The study, which is yet to be published in a scientific journal, offers an argument for the perception that informal work poses risks during a pandemic. Florianópolis, the state capital of Santa Catarina with 500,000 inhabitants, saw 23% of its workers performing informal activities on August 11th and registered 938 people with coronavirus and 15 deaths per 100,000 people. In Roraima, Boa Vista, out of the 399,200 inhabitants and 41% of workers with informal jobs, 6,847 people had the coronavirus and there were 108 deaths per 100,000 people.
Folha de S.Paulo: Trabalho informal eleva casos e mortes pelo coronavírus
IRRD Covid-19: Veja o mapeamento de casos no Brasil e no mundo
4. Brazil registers lowest average in daily deaths and contagion over the last 5 months
The average COVID-19 contagion and death rates in Brazil are slowing and, this week, reached their lowest levels since May, according to data provided by states. Specialists ask for caution, as the data was registered in a week with a holiday, when there are fewer tests performed. The moving average of the past seven days was 497 deaths, representing a 26% drop in comparison to the previous 14 days, the lowest average since May. The moving average of daily new cases was 20,208, a 25% decrease in comparison to the two previous weeks and the lowest level since May.

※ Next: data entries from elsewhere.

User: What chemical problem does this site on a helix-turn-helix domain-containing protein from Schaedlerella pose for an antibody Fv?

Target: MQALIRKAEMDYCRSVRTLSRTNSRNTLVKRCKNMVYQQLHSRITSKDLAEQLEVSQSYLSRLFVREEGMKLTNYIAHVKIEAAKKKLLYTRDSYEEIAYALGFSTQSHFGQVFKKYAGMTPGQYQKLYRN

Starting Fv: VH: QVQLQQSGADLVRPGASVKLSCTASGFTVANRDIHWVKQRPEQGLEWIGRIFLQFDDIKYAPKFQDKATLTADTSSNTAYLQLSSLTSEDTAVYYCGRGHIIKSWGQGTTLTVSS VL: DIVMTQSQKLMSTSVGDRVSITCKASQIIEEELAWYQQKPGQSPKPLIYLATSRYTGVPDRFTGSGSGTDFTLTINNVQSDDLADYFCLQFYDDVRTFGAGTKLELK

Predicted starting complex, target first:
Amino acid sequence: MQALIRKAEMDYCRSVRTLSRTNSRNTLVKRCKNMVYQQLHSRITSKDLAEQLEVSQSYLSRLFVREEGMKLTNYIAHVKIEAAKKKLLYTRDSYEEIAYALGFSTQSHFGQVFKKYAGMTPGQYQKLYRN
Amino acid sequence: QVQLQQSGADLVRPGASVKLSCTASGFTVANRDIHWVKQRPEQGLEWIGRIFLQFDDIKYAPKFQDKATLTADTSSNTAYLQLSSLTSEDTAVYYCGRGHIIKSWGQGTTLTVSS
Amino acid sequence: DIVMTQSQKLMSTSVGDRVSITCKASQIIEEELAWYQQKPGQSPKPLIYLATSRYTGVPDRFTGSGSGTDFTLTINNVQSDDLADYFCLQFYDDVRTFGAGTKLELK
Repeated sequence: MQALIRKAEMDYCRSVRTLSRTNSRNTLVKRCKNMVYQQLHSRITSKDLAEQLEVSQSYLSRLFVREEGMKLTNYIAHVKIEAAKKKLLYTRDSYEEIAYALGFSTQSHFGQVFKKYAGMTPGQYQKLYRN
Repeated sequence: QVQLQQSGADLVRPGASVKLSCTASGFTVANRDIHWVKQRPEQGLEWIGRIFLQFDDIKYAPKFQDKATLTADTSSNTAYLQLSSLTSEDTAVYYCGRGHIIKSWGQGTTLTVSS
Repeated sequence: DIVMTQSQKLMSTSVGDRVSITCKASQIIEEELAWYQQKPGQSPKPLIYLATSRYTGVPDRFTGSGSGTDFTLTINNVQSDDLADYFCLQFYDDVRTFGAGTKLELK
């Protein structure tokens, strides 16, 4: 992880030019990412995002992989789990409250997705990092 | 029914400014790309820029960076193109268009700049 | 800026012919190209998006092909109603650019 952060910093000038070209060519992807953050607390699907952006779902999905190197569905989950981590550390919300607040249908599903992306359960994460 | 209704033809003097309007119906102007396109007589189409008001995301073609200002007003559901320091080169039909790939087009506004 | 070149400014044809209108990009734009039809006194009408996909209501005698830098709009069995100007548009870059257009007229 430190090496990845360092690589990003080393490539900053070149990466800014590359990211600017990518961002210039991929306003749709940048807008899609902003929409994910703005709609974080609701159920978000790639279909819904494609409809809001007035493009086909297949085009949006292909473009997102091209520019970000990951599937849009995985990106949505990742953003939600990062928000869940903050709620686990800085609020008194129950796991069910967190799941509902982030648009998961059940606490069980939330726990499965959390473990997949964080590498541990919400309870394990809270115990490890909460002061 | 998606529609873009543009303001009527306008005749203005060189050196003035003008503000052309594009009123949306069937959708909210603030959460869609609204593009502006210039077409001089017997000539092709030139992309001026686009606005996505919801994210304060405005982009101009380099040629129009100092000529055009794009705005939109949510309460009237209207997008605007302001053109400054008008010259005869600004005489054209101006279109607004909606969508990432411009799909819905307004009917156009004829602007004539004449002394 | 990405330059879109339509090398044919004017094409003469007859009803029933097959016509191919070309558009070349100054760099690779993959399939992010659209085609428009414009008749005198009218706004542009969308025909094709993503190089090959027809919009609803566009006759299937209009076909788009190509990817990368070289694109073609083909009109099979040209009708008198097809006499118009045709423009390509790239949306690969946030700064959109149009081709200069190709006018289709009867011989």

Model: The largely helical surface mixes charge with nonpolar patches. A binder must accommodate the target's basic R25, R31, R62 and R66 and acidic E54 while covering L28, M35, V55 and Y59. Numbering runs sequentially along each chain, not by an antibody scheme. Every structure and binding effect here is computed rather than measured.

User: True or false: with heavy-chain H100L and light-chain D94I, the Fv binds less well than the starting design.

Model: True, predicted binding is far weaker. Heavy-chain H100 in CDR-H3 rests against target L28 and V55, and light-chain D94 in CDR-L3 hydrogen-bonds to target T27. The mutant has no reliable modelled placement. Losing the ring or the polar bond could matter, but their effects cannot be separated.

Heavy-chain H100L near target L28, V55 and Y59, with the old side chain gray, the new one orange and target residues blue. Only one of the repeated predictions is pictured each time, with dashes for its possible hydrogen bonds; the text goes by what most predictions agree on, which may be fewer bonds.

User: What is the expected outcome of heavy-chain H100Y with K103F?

In Brazil, over 152,000 people have died and 5.1 million have contracted the disease. Projections by the Institute for Health Metrics and Evaluation at the University of Washington, however, indicate that Brazil could have a total of 180,000 coronavirus deaths by January 1st, 2021. The institute is one of the most important research centers for global diseases and also studies 163 other countries. According to researchers, if the use of masks was universal, the number of deaths due to the coronavirus internationally could be 25% lower than the estimate.
5. Federal Supreme Court faces criticism after releasing drug trafficker convicted to over 25 years in prison
Justice Marco Aurélio Mello’s decision to release one of Brazil’s most notorious drug traffickers – who is also the head of a criminal organization – from prison was criticized in the Federal Supreme Court. Mello based his decision on the new text of Article 316 of the Penal Code, which was approved by Congress and sanctioned by President Jair Bolsonaro. The new text was part of the Anti-Crime Package and determines that requests for preventive arrests must be renewed every 90 days. The decision made last Friday was revoked on the following day by the court’s president, Luiz Fux. The criminal who was convicted to 25 years in prison, however, is now on the run.
The São Paulo Governor João Doria criticized the court’s decision, saying it was “disrespectful towards the work of the police” and “unacceptably lenient of criminals.” In a tense vote, the Federal Supreme Court ruled on the arrest of now-fugitive André do Rap. Justices have said that even with the article change to benefit prisoners, it is up to the Justice Department to rule on a case by case basis. Besides this consensus, the court is discussing creating a mechanism so that injunctions ruled by justices are immediately put up for a vote in a virtual trial by peers, either by the Supreme Court or the plenary.